* Assignment *
Within the material below, find each line bearing the word "carboxypeptidase" and present it.

** Dataset entries follows **

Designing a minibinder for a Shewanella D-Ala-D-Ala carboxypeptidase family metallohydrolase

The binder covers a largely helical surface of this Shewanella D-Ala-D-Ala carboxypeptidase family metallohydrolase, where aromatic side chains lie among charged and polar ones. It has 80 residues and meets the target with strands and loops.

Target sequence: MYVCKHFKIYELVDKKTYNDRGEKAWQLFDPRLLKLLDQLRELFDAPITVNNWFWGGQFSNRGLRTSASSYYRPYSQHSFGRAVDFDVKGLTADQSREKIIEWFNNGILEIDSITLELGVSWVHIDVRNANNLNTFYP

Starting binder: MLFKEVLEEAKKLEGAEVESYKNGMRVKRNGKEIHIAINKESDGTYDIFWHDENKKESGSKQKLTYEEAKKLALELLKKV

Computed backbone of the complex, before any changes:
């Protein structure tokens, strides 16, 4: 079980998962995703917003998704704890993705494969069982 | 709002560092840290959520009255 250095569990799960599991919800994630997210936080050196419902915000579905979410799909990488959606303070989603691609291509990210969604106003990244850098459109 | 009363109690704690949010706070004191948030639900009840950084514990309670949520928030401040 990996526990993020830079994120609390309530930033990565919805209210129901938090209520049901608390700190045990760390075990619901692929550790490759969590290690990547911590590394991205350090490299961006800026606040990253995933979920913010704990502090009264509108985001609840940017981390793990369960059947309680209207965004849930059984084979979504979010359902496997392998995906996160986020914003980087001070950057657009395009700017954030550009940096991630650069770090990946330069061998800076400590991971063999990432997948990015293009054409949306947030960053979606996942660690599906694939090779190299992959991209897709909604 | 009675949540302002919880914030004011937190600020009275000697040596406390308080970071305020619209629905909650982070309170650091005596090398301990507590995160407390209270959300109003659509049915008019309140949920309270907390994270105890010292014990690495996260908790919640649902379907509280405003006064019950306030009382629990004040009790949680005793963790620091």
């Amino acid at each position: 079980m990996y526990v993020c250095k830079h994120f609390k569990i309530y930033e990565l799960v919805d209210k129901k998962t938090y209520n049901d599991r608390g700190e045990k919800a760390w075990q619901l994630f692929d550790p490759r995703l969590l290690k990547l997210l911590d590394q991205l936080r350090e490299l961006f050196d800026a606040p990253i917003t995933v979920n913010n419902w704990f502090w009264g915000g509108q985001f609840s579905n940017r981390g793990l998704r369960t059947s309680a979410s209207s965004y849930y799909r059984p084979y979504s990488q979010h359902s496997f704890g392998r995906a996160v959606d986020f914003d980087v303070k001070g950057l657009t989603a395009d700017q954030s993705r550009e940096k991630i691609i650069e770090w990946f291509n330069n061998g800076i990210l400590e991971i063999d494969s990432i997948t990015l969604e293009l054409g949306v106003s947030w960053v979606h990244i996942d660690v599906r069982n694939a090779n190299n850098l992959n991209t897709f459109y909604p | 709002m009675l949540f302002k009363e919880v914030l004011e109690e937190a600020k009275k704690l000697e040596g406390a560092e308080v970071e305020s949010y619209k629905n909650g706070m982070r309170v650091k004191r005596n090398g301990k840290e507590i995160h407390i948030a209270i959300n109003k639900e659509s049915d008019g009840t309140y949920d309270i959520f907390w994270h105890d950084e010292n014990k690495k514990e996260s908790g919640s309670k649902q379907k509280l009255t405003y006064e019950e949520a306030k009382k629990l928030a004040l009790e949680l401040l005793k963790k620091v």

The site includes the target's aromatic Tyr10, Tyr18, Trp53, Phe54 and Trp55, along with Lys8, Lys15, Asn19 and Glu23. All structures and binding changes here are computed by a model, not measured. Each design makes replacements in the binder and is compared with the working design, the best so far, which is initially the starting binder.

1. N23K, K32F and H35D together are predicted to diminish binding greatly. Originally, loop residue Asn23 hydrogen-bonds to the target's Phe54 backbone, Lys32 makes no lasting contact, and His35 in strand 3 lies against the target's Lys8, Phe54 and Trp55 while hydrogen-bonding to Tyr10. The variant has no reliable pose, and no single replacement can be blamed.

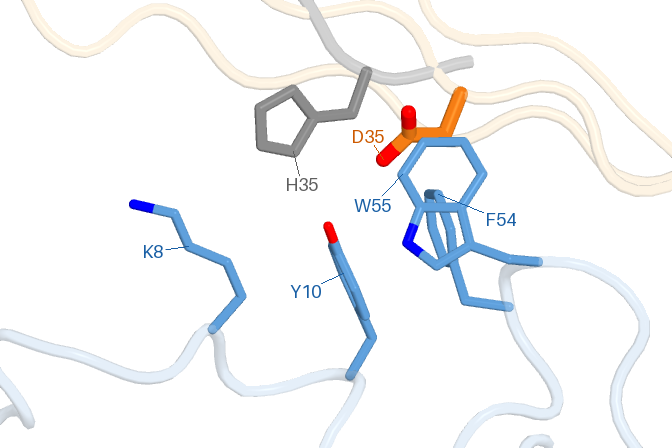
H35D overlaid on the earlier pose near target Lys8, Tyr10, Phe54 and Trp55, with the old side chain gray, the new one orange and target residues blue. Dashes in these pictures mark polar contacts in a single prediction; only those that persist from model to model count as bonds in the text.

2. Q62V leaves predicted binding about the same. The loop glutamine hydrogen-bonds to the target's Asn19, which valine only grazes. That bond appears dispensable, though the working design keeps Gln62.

** End of Dataset entries **

* Response to this exercise *
Designing a minibinder for a Shewanella D-Ala-D-Ala carboxypeptidase family metallohydrolase
The binder covers a largely helical surface of this Shewanella D-Ala-D-Ala carboxypeptidase family metallohydrolase, where aromatic side chains lie among charged and polar ones. It has 80 residues and meets the target with strands and loops.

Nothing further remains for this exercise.